* **WHAT TO DO**:
Would you please write out the records below exactly as they appear?

* **RAW DATA**:
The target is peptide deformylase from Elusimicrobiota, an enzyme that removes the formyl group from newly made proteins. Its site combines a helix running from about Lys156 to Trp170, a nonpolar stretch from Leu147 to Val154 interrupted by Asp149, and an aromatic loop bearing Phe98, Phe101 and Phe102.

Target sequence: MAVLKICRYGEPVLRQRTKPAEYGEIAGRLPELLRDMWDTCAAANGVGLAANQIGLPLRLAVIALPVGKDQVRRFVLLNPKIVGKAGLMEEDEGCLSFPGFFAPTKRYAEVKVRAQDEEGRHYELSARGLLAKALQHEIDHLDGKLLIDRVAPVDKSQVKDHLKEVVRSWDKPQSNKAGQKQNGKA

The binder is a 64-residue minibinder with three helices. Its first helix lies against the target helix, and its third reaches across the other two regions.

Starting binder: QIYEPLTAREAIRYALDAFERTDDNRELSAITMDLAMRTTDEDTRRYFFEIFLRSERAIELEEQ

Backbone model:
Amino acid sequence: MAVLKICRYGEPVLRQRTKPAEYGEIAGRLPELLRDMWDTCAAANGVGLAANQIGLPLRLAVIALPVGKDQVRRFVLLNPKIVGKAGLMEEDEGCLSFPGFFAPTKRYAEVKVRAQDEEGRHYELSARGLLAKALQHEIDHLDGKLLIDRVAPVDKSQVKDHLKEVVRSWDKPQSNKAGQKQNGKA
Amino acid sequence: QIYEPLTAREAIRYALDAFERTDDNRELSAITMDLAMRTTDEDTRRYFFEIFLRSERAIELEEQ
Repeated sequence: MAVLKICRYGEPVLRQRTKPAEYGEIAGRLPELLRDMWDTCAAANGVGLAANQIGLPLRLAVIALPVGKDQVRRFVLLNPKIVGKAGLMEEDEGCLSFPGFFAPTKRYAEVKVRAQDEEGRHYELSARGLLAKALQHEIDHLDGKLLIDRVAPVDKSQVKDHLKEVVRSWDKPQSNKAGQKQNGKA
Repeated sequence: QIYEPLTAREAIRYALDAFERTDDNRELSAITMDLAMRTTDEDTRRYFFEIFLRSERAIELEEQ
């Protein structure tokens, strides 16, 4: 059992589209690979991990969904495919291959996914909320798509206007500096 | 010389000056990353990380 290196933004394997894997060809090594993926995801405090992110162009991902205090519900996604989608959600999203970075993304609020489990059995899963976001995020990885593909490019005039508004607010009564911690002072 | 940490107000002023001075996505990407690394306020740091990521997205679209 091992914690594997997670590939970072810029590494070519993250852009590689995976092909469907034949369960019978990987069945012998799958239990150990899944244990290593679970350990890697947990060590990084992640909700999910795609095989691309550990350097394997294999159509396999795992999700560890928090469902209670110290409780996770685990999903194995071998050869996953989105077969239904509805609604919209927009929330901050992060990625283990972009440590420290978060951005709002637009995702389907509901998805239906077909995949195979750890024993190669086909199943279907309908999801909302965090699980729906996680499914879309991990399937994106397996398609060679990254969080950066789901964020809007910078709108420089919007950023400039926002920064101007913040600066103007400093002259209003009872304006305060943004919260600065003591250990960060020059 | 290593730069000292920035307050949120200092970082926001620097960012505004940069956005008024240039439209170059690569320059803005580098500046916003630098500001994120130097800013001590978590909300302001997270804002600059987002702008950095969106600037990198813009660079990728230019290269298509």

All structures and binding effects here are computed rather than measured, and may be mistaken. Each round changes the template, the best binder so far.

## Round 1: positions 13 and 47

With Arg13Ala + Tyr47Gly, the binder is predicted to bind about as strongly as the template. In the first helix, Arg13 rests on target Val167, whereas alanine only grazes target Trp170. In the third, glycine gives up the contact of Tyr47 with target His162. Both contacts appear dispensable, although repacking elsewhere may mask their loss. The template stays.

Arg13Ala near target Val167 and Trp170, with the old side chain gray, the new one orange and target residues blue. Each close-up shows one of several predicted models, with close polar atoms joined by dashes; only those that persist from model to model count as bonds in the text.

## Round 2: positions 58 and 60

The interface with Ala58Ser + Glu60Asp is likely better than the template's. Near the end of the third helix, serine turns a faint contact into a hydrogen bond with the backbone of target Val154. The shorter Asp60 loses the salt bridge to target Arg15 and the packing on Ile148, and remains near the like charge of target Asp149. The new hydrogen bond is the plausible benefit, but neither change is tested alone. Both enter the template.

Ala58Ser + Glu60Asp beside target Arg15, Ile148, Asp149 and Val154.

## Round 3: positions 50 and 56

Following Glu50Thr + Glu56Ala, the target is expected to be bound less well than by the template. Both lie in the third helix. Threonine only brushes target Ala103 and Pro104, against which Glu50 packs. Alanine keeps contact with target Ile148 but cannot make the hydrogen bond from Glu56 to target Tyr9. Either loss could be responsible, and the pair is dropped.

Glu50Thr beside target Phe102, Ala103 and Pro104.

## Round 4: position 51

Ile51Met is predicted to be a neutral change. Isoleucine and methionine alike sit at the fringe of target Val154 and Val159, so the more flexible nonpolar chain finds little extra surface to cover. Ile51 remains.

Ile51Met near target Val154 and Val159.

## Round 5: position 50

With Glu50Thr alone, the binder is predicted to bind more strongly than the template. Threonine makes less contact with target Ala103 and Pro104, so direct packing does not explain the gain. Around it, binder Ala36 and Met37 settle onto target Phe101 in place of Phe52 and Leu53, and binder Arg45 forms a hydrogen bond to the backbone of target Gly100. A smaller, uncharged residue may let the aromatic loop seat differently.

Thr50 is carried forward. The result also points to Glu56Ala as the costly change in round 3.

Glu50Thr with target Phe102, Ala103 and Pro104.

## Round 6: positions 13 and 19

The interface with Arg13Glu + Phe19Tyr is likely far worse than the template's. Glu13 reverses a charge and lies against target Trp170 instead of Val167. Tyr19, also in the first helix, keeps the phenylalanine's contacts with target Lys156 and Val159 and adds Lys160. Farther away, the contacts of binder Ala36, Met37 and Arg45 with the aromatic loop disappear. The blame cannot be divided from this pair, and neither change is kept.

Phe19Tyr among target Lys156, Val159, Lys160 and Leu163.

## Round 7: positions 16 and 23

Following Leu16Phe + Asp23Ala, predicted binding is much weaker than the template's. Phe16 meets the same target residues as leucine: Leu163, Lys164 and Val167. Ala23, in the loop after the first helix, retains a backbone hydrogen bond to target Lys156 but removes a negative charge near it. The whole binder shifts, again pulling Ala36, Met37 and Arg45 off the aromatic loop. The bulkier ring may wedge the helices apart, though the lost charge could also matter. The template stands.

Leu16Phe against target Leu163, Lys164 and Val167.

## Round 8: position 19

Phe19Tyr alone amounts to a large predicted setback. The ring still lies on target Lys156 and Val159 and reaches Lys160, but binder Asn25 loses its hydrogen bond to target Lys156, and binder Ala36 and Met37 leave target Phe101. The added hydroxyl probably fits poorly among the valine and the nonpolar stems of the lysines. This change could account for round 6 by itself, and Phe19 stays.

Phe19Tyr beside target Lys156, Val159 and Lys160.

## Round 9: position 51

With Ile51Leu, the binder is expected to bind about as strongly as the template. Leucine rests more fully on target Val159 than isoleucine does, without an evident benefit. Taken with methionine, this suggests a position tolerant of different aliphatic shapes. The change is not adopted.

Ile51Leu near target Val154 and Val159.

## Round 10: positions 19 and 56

* **SOLUTION FOR THIS EXERCISE**:
The target is peptide deformylase from Elusimicrobiota, an enzyme that removes the formyl group from newly made proteins. Its site combines a helix running from about Lys156 to Trp170, a nonpolar stretch from Leu147 to Val154 interrupted by Asp149, and an aromatic loop bearing Phe98, Phe101 and Phe102.

Target sequence: MAVLKICRYGEPVLRQRTKPAEYGEIAGRLPELLRDMWDTCAAANGVGLAANQIGLPLRLAVIALPVGKDQVRRFVLLNPKIVGKAGLMEEDEGCLSFPGFFAPTKRYAEVKVRAQDEEGRHYELSARGLLAKALQHEIDHLDGKLLIDRVAPVDKSQVKDHLKEVVRSWDKPQSNKAGQKQNGKA

The binder is a 64-residue minibinder with three helices. Its first helix lies against the target helix, and its third reaches across the other two regions.

Starting binder: QIYEPLTAREAIRYALDAFERTDDNRELSAITMDLAMRTTDEDTRRYFFEIFLRSERAIELEEQ

Backbone model:
Amino acid sequence: MAVLKICRYGEPVLRQRTKPAEYGEIAGRLPELLRDMWDTCAAANGVGLAANQIGLPLRLAVIALPVGKDQVRRFVLLNPKIVGKAGLMEEDEGCLSFPGFFAPTKRYAEVKVRAQDEEGRHYELSARGLLAKALQHEIDHLDGKLLIDRVAPVDKSQVKDHLKEVVRSWDKPQSNKAGQKQNGKA
Amino acid sequence: QIYEPLTAREAIRYALDAFERTDDNRELSAITMDLAMRTTDEDTRRYFFEIFLRSERAIELEEQ
Repeated sequence: MAVLKICRYGEPVLRQRTKPAEYGEIAGRLPELLRDMWDTCAAANGVGLAANQIGLPLRLAVIALPVGKDQVRRFVLLNPKIVGKAGLMEEDEGCLSFPGFFAPTKRYAEVKVRAQDEEGRHYELSARGLLAKALQHEIDHLDGKLLIDRVAPVDKSQVKDHLKEVVRSWDKPQSNKAGQKQNGKA
Repeated sequence: QIYEPLTAREAIRYALDAFERTDDNRELSAITMDLAMRTTDEDTRRYFFEIFLRSERAIELEEQ
């Protein structure tokens, strides 16, 4: 059992589209690979991990969904495919291959996914909320798509206007500096 | 010389000056990353990380 290196933004394997894997060809090594993926995801405090992110162009991902205090519900996604989608959600999203970075993304609020489990059995899963976001995020990885593909490019005039508004607010009564911690002072 | 940490107000002023001075996505990407690394306020740091990521997205679209 091992914690594997997670590939970072810029590494070519993250852009590689995976092909469907034949369960019978990987069945012998799958239990150990899944244990290593679970350990890697947990060590990084992640909700999910795609095989691309550990350097394997294999159509396999795992999700560890928090469902209670110290409780996770685990999903194995071998050869996953989105077969239904509805609604919209927009929330901050992060990625283990972009440590420290978060951005709002637009995702389907509901998805239906077909995949195979750890024993190669086909199943279907309908999801909302965090699980729906996680499914879309991990399937994106397996398609060679990254969080950066789901964020809007910078709108420089919007950023400039926002920064101007913040600066103007400093002259209003009872304006305060943004919260600065003591250990960060020059 | 290593730069000292920035307050949120200092970082926001620097960012505004940069956005008024240039439209170059690569320059803005580098500046916003630098500001994120130097800013001590978590909300302001997270804002600059987002702008950095969106600037990198813009660079990728230019290269298509």

All structures and binding effects here are computed rather than measured, and may be mistaken. Each round changes the template, the best binder so far.

## Round 1: positions 13 and 47

With Arg13Ala + Tyr47Gly, the binder is predicted to bind about as strongly as the template. In the first helix, Arg13 rests on target Val167, whereas alanine only grazes target Trp170. In the third, glycine gives up the contact of Tyr47 with target His162. Both contacts appear dispensable, although repacking elsewhere may mask their loss. The template stays.

Arg13Ala near target Val167 and Trp170, with the old side chain gray, the new one orange and target residues blue. Each close-up shows one of several predicted models, with close polar atoms joined by dashes; only those that persist from model to model count as bonds in the text.

## Round 2: positions 58 and 60

The interface with Ala58Ser + Glu60Asp is likely better than the template's. Near the end of the third helix, serine turns a faint contact into a hydrogen bond with the backbone of target Val154. The shorter Asp60 loses the salt bridge to target Arg15 and the packing on Ile148, and remains near the like charge of target Asp149. The new hydrogen bond is the plausible benefit, but neither change is tested alone. Both enter the template.

Ala58Ser + Glu60Asp beside target Arg15, Ile148, Asp149 and Val154.

## Round 3: positions 50 and 56

Following Glu50Thr + Glu56Ala, the target is expected to be bound less well than by the template. Both lie in the third helix. Threonine only brushes target Ala103 and Pro104, against which Glu50 packs. Alanine keeps contact with target Ile148 but cannot make the hydrogen bond from Glu56 to target Tyr9. Either loss could be responsible, and the pair is dropped.

Glu50Thr beside target Phe102, Ala103 and Pro104.

## Round 4: position 51

Ile51Met is predicted to be a neutral change. Isoleucine and methionine alike sit at the fringe of target Val154 and Val159, so the more flexible nonpolar chain finds little extra surface to cover. Ile51 remains.

Ile51Met near target Val154 and Val159.

## Round 5: position 50

With Glu50Thr alone, the binder is predicted to bind more strongly than the template. Threonine makes less contact with target Ala103 and Pro104, so direct packing does not explain the gain. Around it, binder Ala36 and Met37 settle onto target Phe101 in place of Phe52 and Leu53, and binder Arg45 forms a hydrogen bond to the backbone of target Gly100. A smaller, uncharged residue may let the aromatic loop seat differently.

Thr50 is carried forward. The result also points to Glu56Ala as the costly change in round 3.

Glu50Thr with target Phe102, Ala103 and Pro104.

## Round 6: positions 13 and 19

The interface with Arg13Glu + Phe19Tyr is likely far worse than the template's. Glu13 reverses a charge and lies against target Trp170 instead of Val167. Tyr19, also in the first helix, keeps the phenylalanine's contacts with target Lys156 and Val159 and adds Lys160. Farther away, the contacts of binder Ala36, Met37 and Arg45 with the aromatic loop disappear. The blame cannot be divided from this pair, and neither change is kept.

Phe19Tyr among target Lys156, Val159, Lys160 and Leu163.

## Round 7: positions 16 and 23

Following Leu16Phe + Asp23Ala, predicted binding is much weaker than the template's. Phe16 meets the same target residues as leucine: Leu163, Lys164 and Val167. Ala23, in the loop after the first helix, retains a backbone hydrogen bond to target Lys156 but removes a negative charge near it. The whole binder shifts, again pulling Ala36, Met37 and Arg45 off the aromatic loop. The bulkier ring may wedge the helices apart, though the lost charge could also matter. The template stands.

Leu16Phe against target Leu163, Lys164 and Val167.

## Round 8: position 19

Phe19Tyr alone amounts to a large predicted setback. The ring still lies on target Lys156 and Val159 and reaches Lys160, but binder Asn25 loses its hydrogen bond to target Lys156, and binder Ala36 and Met37 leave target Phe101. The added hydroxyl probably fits poorly among the valine and the nonpolar stems of the lysines. This change could account for round 6 by itself, and Phe19 stays.

Phe19Tyr beside target Lys156, Val159 and Lys160.

## Round 9: position 51

With Ile51Leu, the binder is expected to bind about as strongly as the template. Leucine rests more fully on target Val159 than isoleucine does, without an evident benefit. Taken with methionine, this suggests a position tolerant of different aliphatic shapes. The change is not adopted.

Ile51Leu near target Val154 and Val159.

## Round 10: positions 19 and 56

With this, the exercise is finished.